Sollen wir uns (wirklich) alle duzen?

Das mit dem DU und SIE ist so eine Sache. Maßlos hat es sich in den letzten Jahren breitgemacht, das DU in der bundesdeutschen Gesellschaft, in nahezu alle Nischen ist es gekrochen. Blickt man fünfzig, sechzig Jahre zurück, herrschten noch andere Sitten: Das SIE galt als eine Äußerung der Höflichkeit, es kommunizierte Distanz und Respekt. Jede*r Volljährige hatte das Recht, gesiezt zu werden. Trafen sich zwei Seiten zum allerersten Mal, war das SIE Pflicht. Beide Seiten konnten sich zu einem späteren Zeitpunkt auf ein DU einigen – im gegenseitigen Einvernehmen. Gleichzeitig unterlag das Angebot des DU einem hierarchischen Reglement: Der Chef durfte seinem Angestellten, der Lehrer seinen Schüler*innen das DU anbieten; der Ältere dem Jüngeren; die Frau dem Mann. Wer gegen diese Regeln verstieß, hatte ausgesprochen schlechte Manieren. Geduzt hatte man sich im familiären Umfeld, in der Verwandtschaft, im Freundes- und Bekanntenkreis.

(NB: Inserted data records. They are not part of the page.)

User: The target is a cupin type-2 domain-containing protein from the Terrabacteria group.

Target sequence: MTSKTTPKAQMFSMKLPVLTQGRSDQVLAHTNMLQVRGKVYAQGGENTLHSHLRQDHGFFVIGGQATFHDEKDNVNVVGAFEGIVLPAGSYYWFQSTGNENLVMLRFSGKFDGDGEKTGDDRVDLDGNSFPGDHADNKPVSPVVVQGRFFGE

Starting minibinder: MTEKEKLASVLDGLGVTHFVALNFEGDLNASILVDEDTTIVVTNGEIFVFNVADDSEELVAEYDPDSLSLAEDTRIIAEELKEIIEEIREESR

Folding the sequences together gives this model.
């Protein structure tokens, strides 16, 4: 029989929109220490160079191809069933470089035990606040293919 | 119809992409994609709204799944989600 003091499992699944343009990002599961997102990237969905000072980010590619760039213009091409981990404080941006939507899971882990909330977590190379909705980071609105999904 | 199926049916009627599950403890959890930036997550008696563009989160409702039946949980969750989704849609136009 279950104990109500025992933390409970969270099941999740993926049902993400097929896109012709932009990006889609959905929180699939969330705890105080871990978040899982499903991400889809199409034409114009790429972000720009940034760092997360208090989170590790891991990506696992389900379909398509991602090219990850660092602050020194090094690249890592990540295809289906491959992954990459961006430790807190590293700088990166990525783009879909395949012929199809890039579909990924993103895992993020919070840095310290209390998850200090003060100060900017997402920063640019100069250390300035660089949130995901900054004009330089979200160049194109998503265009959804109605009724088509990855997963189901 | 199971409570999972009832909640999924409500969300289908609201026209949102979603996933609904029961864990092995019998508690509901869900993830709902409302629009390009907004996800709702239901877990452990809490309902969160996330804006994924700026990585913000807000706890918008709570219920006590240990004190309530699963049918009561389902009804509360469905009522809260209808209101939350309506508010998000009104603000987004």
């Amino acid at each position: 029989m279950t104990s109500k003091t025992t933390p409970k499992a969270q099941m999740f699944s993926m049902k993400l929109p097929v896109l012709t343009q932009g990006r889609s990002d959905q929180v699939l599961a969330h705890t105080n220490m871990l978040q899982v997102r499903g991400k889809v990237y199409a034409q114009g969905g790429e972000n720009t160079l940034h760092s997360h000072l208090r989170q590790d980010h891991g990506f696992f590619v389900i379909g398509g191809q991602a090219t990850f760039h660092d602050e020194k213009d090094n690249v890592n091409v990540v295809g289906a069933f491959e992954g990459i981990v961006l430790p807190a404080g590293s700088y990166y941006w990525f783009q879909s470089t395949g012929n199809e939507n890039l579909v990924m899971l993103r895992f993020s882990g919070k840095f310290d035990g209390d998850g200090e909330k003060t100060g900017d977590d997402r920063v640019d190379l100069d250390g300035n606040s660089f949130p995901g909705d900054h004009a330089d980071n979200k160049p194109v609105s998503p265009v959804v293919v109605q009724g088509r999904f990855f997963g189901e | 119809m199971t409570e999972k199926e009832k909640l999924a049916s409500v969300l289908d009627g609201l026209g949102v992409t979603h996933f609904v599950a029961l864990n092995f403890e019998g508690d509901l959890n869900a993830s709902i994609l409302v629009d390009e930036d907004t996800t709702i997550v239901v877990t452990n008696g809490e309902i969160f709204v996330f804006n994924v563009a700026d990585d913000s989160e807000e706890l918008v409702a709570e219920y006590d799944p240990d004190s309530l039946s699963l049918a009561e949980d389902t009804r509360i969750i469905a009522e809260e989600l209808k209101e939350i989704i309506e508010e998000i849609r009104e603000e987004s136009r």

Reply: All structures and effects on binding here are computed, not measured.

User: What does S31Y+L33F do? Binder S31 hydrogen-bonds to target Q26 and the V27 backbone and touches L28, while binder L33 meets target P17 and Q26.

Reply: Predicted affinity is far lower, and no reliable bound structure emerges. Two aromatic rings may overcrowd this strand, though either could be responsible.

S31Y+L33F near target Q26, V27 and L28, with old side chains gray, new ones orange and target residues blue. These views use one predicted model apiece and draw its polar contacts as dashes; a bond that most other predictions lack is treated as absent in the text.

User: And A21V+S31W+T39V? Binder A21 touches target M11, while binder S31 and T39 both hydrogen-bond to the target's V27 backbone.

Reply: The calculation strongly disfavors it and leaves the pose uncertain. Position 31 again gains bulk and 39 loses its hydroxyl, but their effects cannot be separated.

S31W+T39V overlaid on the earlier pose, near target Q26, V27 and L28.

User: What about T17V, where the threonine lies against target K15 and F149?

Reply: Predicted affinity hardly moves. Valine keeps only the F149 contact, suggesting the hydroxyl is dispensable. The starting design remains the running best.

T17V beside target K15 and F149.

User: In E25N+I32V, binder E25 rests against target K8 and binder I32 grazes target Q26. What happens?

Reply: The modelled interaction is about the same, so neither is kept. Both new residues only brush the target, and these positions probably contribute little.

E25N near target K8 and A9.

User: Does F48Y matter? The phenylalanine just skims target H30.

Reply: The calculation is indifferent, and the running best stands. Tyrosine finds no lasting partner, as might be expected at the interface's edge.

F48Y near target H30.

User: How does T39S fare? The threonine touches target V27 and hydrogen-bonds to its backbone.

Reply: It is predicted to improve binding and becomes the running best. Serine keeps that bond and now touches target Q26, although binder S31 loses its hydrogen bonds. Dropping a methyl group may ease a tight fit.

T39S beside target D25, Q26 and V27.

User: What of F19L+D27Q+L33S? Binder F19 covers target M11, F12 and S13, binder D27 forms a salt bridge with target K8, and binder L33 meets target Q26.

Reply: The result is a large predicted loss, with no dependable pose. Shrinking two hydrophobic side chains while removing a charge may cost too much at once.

Heute hat das SIE Seltenheitswert, es ist eher Ausnahme als Regel. Der Verkäufer hinter der Ladentheke duzt seine Kundschaft, die Bedienung in der Gaststätte den Mann, der ihr Vater sein könnte. Aus den sozialen Medien ist das SIE ganz verschwunden, immer häufiger ist es auch im beruflichen Kontext nicht mehr üblich. Den Chef zu duzen, ist (fast) Normalität (geworden).

Zeitgeschichtliches

Veränderungen im Sprachgebrauch hatte es in der Geschichte immer wieder gegeben. Noch in den 1960er Jahren siezten sich die Studenten an den bundesdeutschen Universitäten, erst mit der 68er-Generation veränderte sich das Bild. Das DU wurde ein politisches Statement, war Symbol einer politisch linken, hierarchiekritischen Einstellung. Auch in der DDR war das DU ein solidarisches Bekenntnis und Ausdruck des Gleichheitsgedankens. Ähnliches findet sich in der Folge der Französischen Revolution, als das SIE abgeschafft und das DU staatlich verordnet wurde.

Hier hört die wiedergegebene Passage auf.